Verified answer

a) Since |exp{ix}| = 1 for all real x, the sequence {exp(2πik/K): k ∈ N} is bounded by 1. Let a_k = exp(2πik/K), for all k ∈ N. The subsequence a_{kK} is the constant sequence 1, so it converges to 1. On the other hand, the subsequence a_{kK + 1} is the constant sequence exp(2πi/K), so it converges to exp(2πi/K) ≠ 1. Since the two subsequences of a_k do not have the same limit, a_k is divergent.

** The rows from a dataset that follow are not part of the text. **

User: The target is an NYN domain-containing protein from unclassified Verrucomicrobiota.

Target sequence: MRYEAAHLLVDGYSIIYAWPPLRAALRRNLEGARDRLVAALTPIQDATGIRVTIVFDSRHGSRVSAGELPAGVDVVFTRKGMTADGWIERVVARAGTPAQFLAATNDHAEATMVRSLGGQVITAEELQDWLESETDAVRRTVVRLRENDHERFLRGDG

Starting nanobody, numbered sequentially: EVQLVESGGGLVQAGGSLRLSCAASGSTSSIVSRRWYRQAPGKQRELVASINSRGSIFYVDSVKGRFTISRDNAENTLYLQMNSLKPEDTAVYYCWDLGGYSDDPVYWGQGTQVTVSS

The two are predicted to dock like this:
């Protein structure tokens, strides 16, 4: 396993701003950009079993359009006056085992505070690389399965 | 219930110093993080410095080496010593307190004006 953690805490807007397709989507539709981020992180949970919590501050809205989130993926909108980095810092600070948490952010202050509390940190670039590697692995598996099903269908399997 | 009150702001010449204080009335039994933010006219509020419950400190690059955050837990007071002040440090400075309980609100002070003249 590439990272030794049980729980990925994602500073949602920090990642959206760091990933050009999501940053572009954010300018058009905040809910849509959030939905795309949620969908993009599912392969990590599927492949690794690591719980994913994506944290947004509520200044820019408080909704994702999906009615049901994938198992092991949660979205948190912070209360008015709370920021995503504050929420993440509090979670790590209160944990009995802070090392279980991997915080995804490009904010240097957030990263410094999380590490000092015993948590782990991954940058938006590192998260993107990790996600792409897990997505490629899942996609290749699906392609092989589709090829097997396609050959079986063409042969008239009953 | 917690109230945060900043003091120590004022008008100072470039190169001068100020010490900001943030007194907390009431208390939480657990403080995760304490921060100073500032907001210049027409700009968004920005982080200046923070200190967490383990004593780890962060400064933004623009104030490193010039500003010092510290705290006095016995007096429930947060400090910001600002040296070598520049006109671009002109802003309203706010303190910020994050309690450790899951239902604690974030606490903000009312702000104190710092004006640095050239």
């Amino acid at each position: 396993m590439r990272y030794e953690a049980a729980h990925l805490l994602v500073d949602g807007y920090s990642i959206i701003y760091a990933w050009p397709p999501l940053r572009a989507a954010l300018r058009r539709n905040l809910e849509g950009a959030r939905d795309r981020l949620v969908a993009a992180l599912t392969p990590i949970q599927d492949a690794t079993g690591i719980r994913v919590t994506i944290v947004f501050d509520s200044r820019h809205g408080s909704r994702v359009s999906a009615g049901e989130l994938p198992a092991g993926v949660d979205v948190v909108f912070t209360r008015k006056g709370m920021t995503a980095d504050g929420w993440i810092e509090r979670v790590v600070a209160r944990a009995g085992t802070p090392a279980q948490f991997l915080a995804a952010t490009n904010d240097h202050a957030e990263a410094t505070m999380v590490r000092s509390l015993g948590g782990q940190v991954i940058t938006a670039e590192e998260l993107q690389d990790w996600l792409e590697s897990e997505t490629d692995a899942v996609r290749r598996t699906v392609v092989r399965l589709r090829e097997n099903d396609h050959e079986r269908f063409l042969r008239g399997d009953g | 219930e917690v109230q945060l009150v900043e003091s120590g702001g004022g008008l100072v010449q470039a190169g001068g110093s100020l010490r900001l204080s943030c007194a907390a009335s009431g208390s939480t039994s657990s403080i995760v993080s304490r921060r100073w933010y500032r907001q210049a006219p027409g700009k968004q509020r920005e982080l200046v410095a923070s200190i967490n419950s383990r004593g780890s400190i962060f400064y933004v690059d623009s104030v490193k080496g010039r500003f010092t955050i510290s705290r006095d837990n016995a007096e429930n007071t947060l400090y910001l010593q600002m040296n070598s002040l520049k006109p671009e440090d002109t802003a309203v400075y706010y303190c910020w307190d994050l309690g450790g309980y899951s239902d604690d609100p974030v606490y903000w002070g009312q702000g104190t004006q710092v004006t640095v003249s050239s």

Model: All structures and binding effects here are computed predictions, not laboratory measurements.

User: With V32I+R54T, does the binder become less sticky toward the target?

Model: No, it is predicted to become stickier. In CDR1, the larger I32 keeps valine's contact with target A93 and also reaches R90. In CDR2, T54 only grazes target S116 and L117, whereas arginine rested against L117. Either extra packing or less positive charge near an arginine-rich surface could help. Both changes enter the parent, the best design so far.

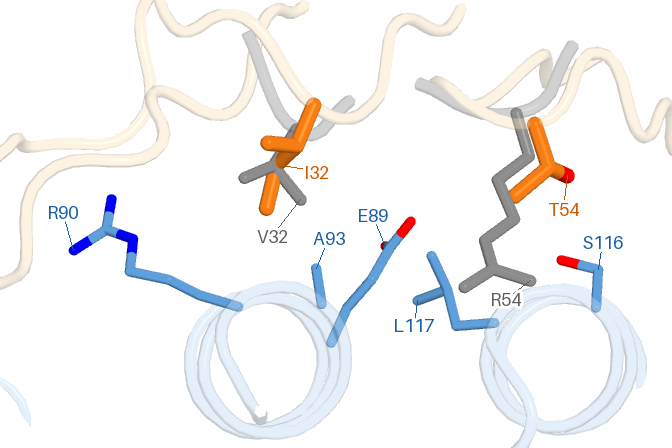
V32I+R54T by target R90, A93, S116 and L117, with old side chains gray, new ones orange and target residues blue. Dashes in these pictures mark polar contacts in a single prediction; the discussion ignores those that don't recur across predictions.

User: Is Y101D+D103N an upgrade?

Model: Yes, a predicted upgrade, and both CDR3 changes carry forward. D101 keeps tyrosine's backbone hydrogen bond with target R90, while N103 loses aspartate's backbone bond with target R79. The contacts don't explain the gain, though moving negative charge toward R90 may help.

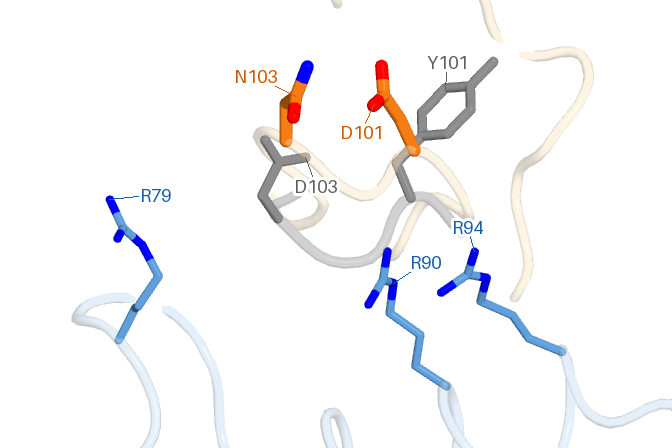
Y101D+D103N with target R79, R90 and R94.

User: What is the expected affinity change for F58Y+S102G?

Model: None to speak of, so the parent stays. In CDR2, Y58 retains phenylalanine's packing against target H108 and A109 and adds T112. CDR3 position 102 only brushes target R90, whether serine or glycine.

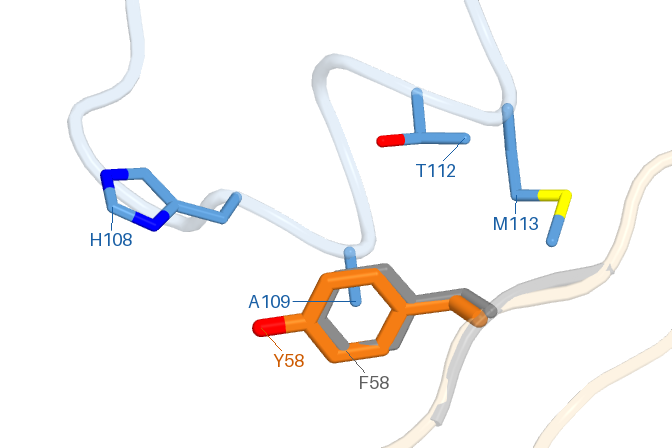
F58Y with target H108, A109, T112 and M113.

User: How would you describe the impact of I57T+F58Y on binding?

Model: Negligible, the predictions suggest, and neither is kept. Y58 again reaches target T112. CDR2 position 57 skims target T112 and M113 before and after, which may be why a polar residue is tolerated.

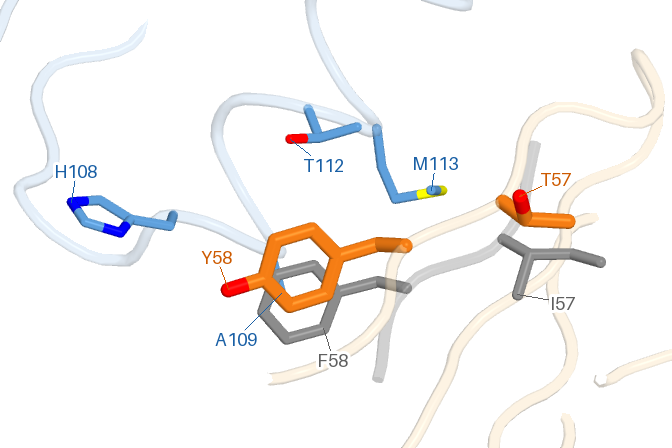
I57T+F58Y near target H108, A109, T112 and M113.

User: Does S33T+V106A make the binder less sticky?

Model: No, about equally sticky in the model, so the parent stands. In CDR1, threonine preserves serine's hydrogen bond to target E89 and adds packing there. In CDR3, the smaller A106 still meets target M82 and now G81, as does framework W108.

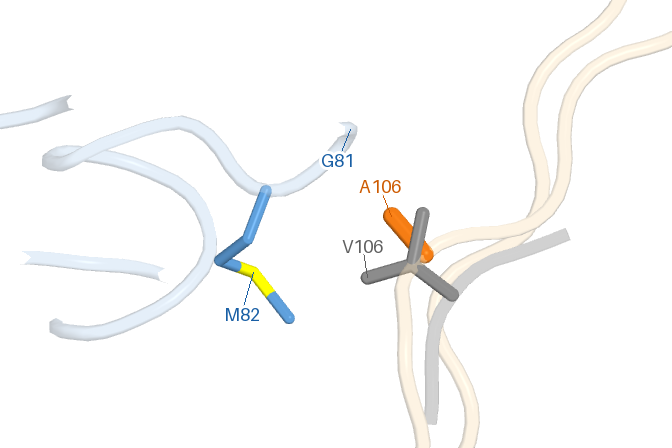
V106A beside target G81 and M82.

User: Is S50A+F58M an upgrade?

b) Fix a positive integer n. Let w = exp(2πi/K). Then w^k = a_k and ∑(k = 0 to n) a_k = ∑(k = 0 to n) w^k = (w^n - 1)/(w - 1). Since |w^n - 1| ≤ |w|^n + 1 = 2 and |w - 1| = √[(cos(2π/K) - 1]^2 + (sin(2π/K))^2] ≥ |cos(2π/K) - 1|,

|(w^n - w)/(w - 1)| ≤ 2/|cos(2π/K) - 1|,

It follows that the sequence of partial sums of a_k is bounded by 2/|(cos(2π/K) - 1|.

Let s_n denote the nth partial sum of a_k. To prove that s_n is divergent, we follow an argument similar to the one given in part a). We have s_{Kn} = (w^{Kn} - 1)/(w - 1) = 0 since w^K = 1, and similarly s_{Kn + 1} = (w^{Kn + 1} - 1)/(w - 1) = (w - 1)/(w - 1) = 1. Hence s_{Kn} converges to 0 whereas s_{Kn + 1} converges to 1. Since the two subsequences of s_n do not have the same limit, s_n diverges.